Energy and utilities
– Gasoline is one area where consumers have seen relief: gasoline prices were down 0.5% in September year over year, and average pump prices dropped below $3 per gallon earlier in the month in some reports. Lower crude prices, stronger refinery output and weaker seasonal demand helped push gasoline lower.
– Despite lower pump prices, other energy costs have risen. Residential electricity prices increased more than 10% over the first eight months of 2025 (National Energy Assistance Directors Association). Over the trailing 12 months, power costs rose about 6%.
– Utility bill delinquency has risen: by June 2025 nearly one in 20 households was seriously behind on utility payments, and average overdue balances climbed from $597 to $789 over three years, a 32% increase (The Century Foundation and Protect Borrowers).
Politics and statements
– Mr. Trump made the remarks in Mount Pocono, Pa., as his administration promotes its economic agenda ahead of next year’s midterms. He said, “I have no higher priority than making America affordable.”
– White House spokesman Kush Desai credited the administration with rapidly cooling inflation to a “2.5% annualized rate” and said supply-side policies will keep inflation falling and real wages rising.
– Not all Republicans agree on whether affordability is solved. Rep.
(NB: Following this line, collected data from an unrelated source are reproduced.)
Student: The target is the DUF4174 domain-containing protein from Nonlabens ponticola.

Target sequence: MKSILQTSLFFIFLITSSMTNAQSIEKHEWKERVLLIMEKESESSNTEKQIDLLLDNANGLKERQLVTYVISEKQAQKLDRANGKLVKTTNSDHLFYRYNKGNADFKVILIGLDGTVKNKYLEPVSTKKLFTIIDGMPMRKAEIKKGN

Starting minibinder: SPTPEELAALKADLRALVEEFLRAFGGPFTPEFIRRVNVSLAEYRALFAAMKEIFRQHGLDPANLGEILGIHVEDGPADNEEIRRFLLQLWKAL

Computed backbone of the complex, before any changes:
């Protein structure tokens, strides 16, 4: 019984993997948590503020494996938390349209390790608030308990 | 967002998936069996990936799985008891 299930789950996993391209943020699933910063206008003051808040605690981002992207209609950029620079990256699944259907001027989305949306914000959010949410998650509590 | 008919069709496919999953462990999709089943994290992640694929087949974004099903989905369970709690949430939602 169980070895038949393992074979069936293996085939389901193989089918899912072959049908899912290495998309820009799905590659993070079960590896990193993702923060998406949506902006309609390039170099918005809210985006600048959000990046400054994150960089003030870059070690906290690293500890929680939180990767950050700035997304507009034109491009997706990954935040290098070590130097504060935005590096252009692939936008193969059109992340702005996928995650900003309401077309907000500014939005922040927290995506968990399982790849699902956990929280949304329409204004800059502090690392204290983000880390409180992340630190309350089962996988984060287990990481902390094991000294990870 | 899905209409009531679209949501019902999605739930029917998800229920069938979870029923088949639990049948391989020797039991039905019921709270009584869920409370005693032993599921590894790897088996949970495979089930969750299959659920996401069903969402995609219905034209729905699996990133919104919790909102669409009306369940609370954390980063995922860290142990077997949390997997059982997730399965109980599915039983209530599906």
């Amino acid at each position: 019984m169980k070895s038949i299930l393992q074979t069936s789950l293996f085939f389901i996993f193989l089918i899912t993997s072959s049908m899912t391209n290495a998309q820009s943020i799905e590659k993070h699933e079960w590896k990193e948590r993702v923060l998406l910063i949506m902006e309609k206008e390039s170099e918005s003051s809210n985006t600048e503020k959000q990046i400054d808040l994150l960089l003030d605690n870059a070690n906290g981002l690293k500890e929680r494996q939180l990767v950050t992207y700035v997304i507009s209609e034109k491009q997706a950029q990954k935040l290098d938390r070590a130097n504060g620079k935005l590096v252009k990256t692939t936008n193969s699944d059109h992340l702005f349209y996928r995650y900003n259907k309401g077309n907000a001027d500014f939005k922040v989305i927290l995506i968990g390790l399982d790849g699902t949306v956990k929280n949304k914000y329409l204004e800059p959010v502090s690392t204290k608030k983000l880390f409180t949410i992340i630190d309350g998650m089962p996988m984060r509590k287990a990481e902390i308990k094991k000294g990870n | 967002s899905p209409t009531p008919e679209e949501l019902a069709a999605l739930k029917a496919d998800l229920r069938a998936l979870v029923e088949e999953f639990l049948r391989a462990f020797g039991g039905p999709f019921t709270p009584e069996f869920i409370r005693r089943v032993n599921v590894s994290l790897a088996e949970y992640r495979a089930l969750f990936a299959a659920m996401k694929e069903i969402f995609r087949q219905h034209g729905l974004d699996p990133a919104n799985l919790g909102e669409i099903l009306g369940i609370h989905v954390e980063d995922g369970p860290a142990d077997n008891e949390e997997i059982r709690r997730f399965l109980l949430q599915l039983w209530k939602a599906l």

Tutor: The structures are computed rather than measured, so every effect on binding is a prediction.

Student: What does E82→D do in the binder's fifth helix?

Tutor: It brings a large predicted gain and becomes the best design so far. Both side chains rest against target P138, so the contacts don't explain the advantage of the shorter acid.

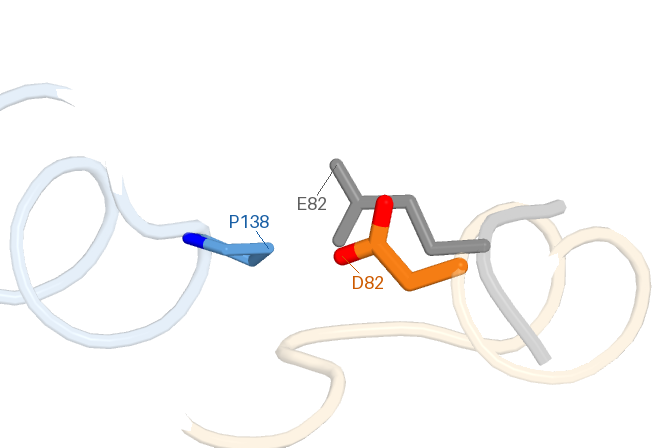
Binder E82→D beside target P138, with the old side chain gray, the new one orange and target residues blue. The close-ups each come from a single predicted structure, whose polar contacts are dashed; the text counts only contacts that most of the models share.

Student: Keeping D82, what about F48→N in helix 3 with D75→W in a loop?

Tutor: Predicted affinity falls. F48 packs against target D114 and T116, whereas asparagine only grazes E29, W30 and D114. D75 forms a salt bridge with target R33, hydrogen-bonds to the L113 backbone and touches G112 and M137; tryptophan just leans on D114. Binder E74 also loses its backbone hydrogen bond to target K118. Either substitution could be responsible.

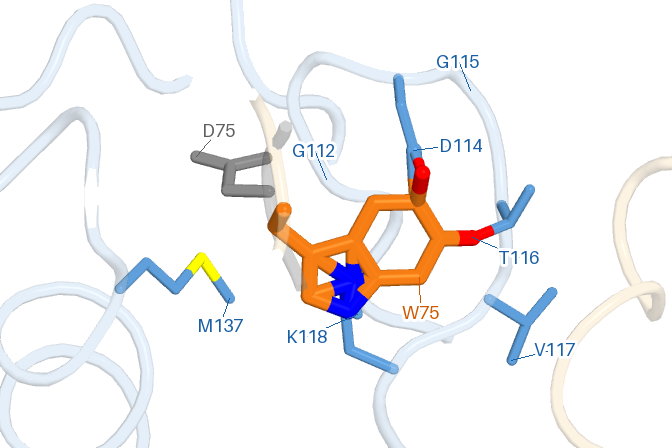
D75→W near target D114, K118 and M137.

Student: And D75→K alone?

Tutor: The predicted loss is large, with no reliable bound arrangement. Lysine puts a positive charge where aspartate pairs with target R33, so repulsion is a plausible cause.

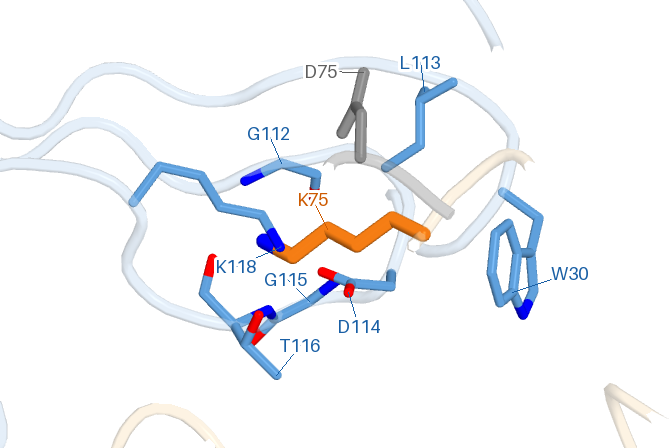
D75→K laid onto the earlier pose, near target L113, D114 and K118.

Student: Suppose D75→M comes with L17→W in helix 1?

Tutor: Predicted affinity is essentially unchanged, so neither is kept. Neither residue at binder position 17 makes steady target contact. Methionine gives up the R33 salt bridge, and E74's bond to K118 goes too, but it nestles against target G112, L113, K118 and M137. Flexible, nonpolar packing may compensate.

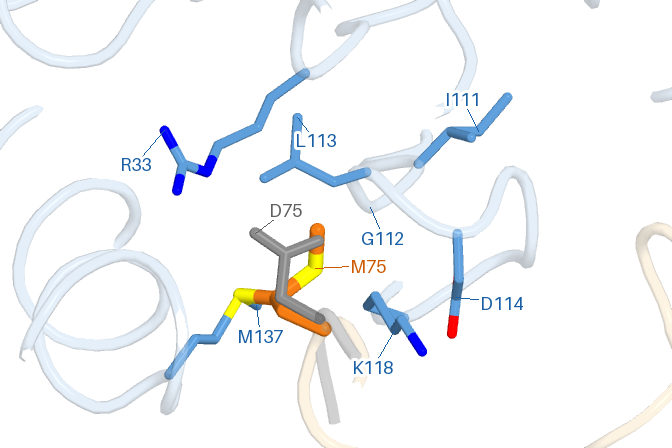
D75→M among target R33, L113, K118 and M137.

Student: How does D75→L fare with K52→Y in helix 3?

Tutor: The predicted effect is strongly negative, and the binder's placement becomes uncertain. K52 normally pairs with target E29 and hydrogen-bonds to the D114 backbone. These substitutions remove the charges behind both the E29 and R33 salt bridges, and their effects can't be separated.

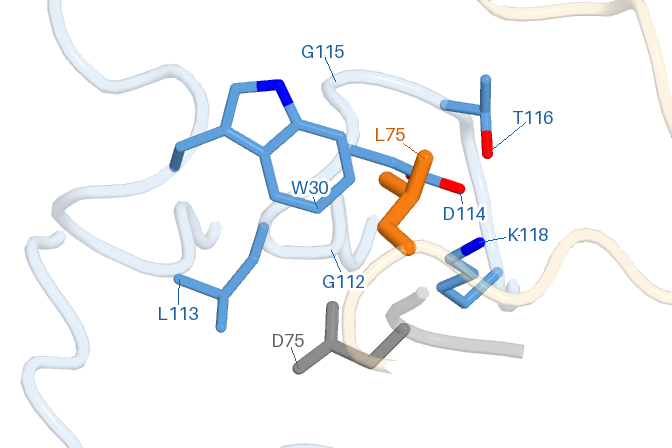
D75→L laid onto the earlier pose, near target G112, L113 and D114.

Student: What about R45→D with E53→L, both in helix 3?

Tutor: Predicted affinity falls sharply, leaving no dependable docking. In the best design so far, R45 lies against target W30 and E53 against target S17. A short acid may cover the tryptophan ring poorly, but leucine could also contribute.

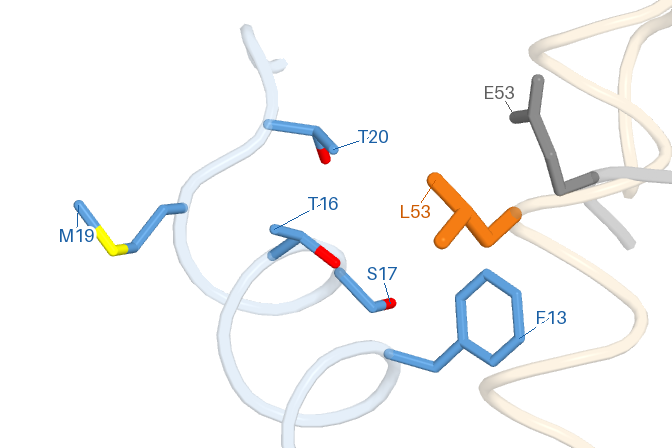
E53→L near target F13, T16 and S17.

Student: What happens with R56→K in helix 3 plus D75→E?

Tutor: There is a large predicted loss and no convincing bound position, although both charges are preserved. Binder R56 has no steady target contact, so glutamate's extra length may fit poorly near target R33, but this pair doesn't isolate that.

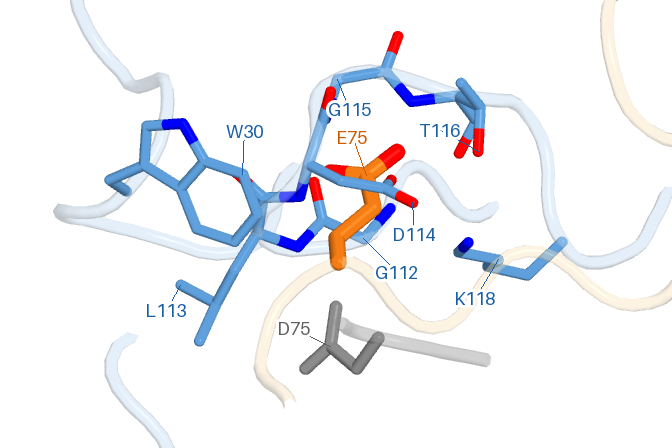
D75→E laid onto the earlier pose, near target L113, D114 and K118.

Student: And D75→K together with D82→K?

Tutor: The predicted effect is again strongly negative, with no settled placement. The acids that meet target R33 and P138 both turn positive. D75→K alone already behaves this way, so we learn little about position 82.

Marjorie Taylor Greene told CBS News she does not view affordability as a “hoax” and said “everyone’s bills have either stayed the same or gone up.”
What to expect
– While some data points (like falling gas prices) give consumers relief, other costs — groceries, housing and utilities in particular — remain elevated compared with recent years.
– Fed officials and many economists expect tariff-driven price effects to be temporary and headline inflation to decline in 2026, but near-term data through late 2025 indicate inflation has not uniformly “come down tremendously” across household expenses.